A community population of children with neurodevelopmental disorders, meeting DSM-V criteria for autism underwent consultation for diagnostics and treatment. These children were evaluated for elevations in CK and its isozymes, including the BB fraction (CK-BB), along with a standard array of diagnostic assessments for children with autism. Patients were pulled from a community clinical population (n=435). Their laboratory data and clinical categories were tabulated in a spreadsheet in accordance with the guidelines and upon the approval of the regional IRB (SEAHEC, Study number 1711-1). Standard statistical analyses were applied. CK-BB was analyzed by Labcorp® according to their agarose gel electrophoresis with densitometry method.


There were no significant elevations in CK total in this population, yet there is significant elevation of CK-BB, a protein strongly correlated with brain injury and blood brain barrier permeability. These data suggest that a community population of children with autism have elevated CK-BB in serum regardless of their regression status and these levels are significantly higher when compared to normally developing children (Figure 1) (p<0.001).

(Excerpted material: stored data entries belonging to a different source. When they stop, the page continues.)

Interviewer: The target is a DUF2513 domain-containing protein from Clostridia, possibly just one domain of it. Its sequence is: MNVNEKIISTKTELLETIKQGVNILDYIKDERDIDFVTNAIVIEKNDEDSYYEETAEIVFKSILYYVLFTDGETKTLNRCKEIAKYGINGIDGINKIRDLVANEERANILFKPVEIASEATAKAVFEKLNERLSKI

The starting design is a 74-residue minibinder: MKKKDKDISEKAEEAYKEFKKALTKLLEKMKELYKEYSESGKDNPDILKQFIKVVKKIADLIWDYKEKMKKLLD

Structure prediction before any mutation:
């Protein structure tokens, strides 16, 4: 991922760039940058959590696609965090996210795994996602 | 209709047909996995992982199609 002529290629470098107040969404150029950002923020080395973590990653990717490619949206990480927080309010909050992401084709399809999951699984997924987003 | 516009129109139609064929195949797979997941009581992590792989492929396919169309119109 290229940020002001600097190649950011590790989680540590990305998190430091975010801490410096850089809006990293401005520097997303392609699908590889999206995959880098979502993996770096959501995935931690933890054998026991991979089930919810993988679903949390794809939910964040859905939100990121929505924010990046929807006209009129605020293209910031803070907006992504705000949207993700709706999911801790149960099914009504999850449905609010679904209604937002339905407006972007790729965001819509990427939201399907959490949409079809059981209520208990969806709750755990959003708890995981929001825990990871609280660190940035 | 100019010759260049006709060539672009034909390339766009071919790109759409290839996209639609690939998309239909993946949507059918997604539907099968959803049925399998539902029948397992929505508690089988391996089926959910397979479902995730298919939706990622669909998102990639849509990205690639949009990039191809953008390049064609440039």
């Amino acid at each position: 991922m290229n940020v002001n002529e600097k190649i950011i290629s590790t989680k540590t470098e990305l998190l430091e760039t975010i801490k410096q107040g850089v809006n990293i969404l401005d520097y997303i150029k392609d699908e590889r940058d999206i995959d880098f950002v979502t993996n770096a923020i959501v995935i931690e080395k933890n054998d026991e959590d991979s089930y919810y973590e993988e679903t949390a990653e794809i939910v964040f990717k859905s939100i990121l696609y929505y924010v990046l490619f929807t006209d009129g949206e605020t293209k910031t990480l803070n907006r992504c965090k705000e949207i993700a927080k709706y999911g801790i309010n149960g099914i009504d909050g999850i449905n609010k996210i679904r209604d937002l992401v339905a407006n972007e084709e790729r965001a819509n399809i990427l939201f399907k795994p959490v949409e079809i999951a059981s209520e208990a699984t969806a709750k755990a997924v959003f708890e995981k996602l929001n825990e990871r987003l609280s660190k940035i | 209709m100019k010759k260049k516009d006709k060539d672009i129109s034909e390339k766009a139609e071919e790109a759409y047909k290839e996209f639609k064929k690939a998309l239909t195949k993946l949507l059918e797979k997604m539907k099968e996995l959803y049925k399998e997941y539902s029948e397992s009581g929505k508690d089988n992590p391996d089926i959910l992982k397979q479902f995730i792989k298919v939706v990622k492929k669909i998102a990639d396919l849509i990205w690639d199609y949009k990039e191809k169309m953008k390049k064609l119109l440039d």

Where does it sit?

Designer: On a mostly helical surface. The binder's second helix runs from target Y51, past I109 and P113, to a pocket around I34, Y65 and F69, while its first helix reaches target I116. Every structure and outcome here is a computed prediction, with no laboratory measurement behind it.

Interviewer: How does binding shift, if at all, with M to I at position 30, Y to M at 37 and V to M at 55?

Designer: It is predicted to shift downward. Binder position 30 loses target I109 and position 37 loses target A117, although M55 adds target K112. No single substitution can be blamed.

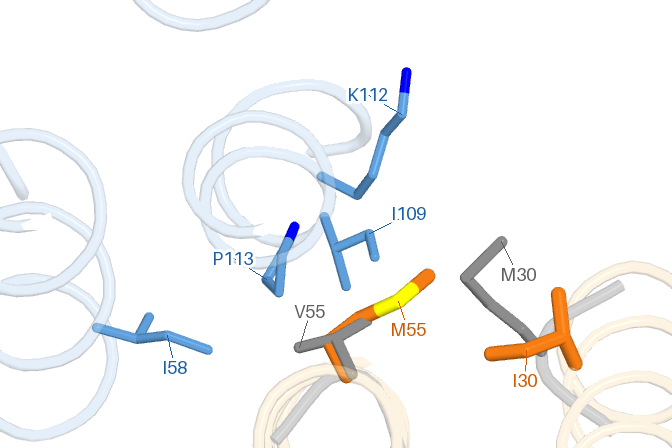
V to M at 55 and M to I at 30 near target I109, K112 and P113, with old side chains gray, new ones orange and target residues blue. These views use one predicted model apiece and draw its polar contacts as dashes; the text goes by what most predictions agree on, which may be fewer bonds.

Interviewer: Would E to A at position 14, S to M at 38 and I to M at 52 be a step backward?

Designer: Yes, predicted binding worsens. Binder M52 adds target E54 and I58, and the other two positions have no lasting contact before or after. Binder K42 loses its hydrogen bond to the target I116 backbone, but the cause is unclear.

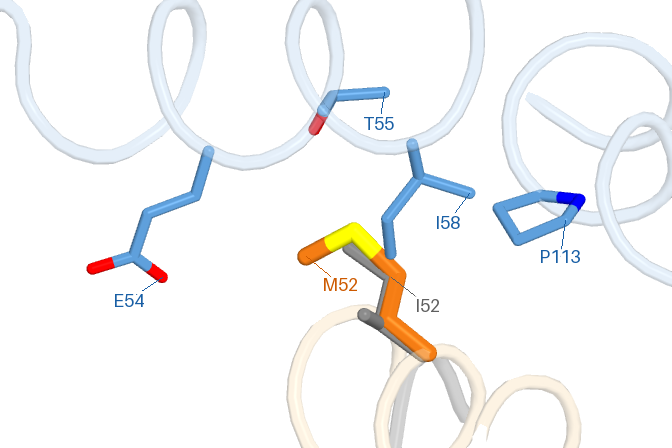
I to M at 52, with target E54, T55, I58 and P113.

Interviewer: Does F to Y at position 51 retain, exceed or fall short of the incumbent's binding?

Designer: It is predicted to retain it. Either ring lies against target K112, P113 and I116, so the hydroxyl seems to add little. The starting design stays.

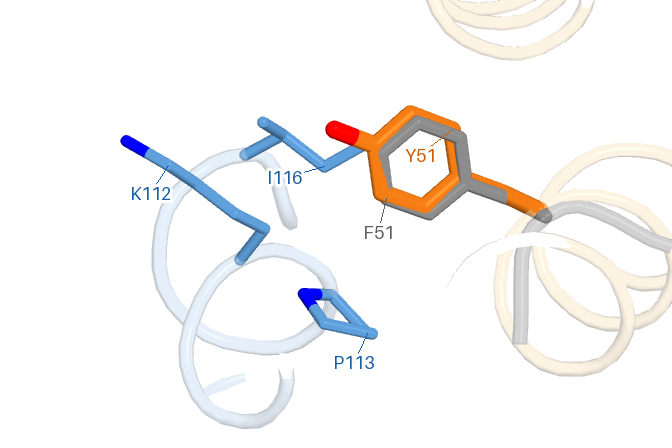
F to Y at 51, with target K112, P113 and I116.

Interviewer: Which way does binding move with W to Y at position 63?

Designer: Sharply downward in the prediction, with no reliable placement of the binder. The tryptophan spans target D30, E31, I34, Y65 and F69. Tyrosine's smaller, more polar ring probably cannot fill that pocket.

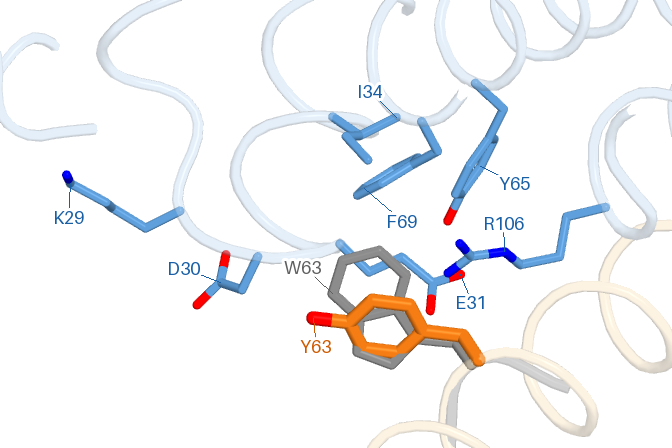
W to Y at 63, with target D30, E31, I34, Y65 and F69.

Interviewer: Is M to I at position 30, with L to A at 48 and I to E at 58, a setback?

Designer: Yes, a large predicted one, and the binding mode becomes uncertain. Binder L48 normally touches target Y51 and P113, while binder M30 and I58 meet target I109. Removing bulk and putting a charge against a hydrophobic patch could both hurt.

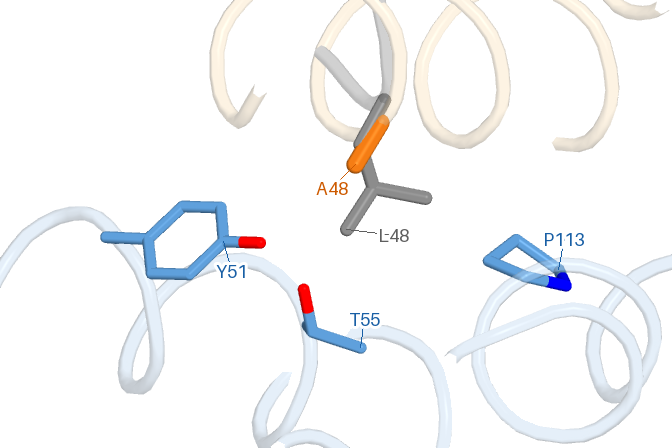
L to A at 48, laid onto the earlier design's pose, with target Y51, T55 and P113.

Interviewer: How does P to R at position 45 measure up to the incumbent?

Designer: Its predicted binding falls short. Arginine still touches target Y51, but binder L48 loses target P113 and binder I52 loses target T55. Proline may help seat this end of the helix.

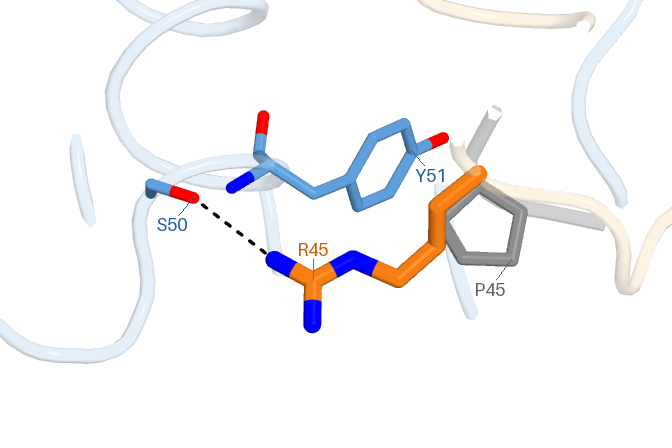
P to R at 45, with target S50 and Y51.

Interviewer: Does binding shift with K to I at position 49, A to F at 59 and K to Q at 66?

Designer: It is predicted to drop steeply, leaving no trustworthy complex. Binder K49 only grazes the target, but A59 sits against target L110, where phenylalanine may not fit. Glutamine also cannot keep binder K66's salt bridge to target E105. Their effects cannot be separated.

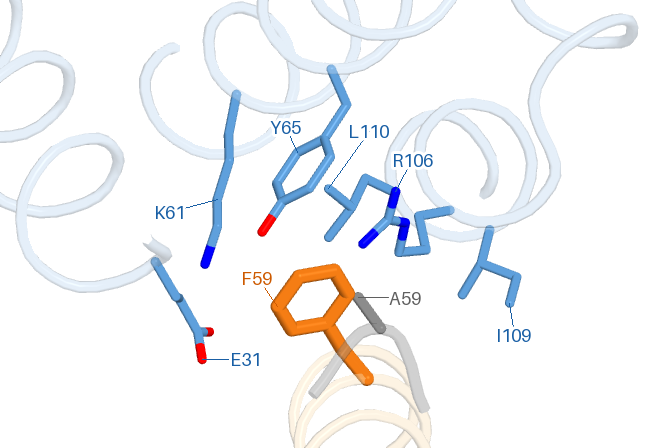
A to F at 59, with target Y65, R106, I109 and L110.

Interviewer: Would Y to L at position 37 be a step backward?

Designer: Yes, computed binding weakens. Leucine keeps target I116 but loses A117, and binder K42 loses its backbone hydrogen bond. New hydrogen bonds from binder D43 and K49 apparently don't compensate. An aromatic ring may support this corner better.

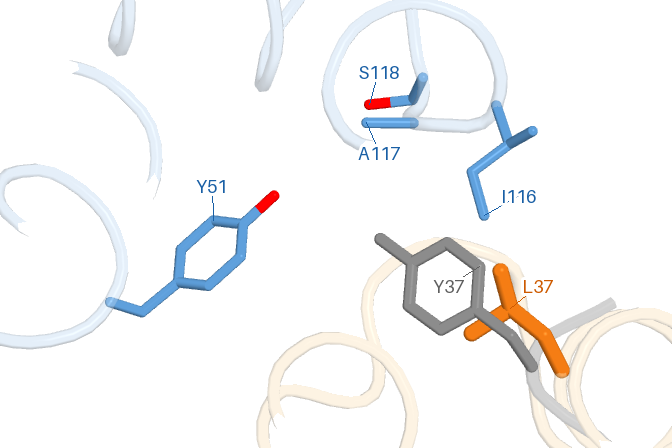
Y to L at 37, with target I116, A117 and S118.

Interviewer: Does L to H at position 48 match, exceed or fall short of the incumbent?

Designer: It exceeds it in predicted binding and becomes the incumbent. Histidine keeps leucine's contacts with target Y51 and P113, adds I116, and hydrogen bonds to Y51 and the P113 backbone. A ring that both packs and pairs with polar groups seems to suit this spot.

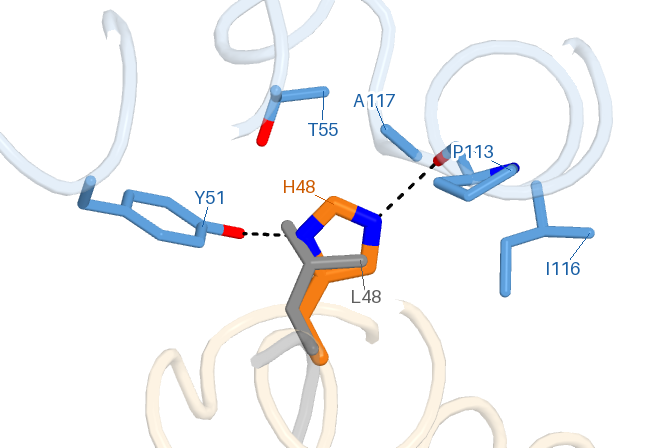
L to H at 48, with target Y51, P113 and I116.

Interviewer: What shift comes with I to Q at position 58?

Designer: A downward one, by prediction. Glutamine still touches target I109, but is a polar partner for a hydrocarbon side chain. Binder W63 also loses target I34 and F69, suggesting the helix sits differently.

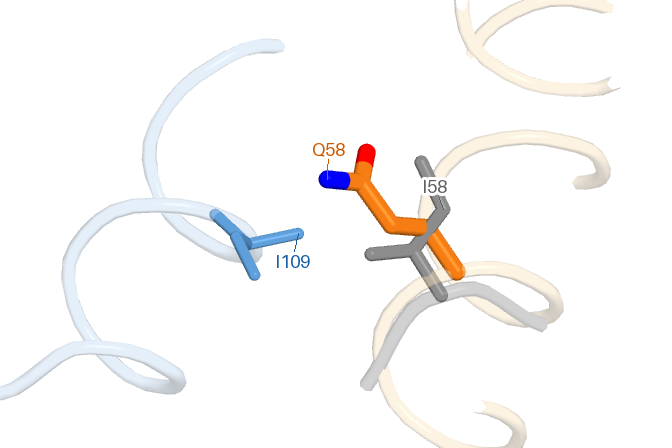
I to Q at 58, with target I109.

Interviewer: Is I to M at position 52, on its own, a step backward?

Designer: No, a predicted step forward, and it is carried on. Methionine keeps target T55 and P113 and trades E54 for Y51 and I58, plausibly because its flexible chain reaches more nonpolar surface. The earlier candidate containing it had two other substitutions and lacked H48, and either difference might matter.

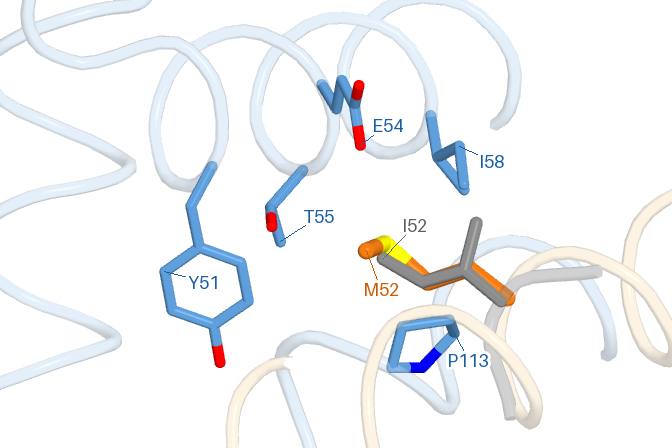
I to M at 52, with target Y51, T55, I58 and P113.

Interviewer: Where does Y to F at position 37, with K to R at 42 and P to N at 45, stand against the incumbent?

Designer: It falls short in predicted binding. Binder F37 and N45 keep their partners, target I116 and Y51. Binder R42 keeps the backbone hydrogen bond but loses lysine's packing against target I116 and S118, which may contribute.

Furthermore, children with regression had higher levels of total CK-BB fraction compared to children without regression (Figure 2) (p=0.01). In general, children over 5 years with autism tend to express lower levels of CK-BB when compared to younger children under age 5 with autism.


Identifying autism with biological markers will aid in the understanding of autism’s diverse etiology, and lead to more rapid biological and medical treatments. We believe that CK-BB can be used as an inexpensive and readily attainable biomarker for the detection of brain injury and/or blood brain permeability in an autistic population.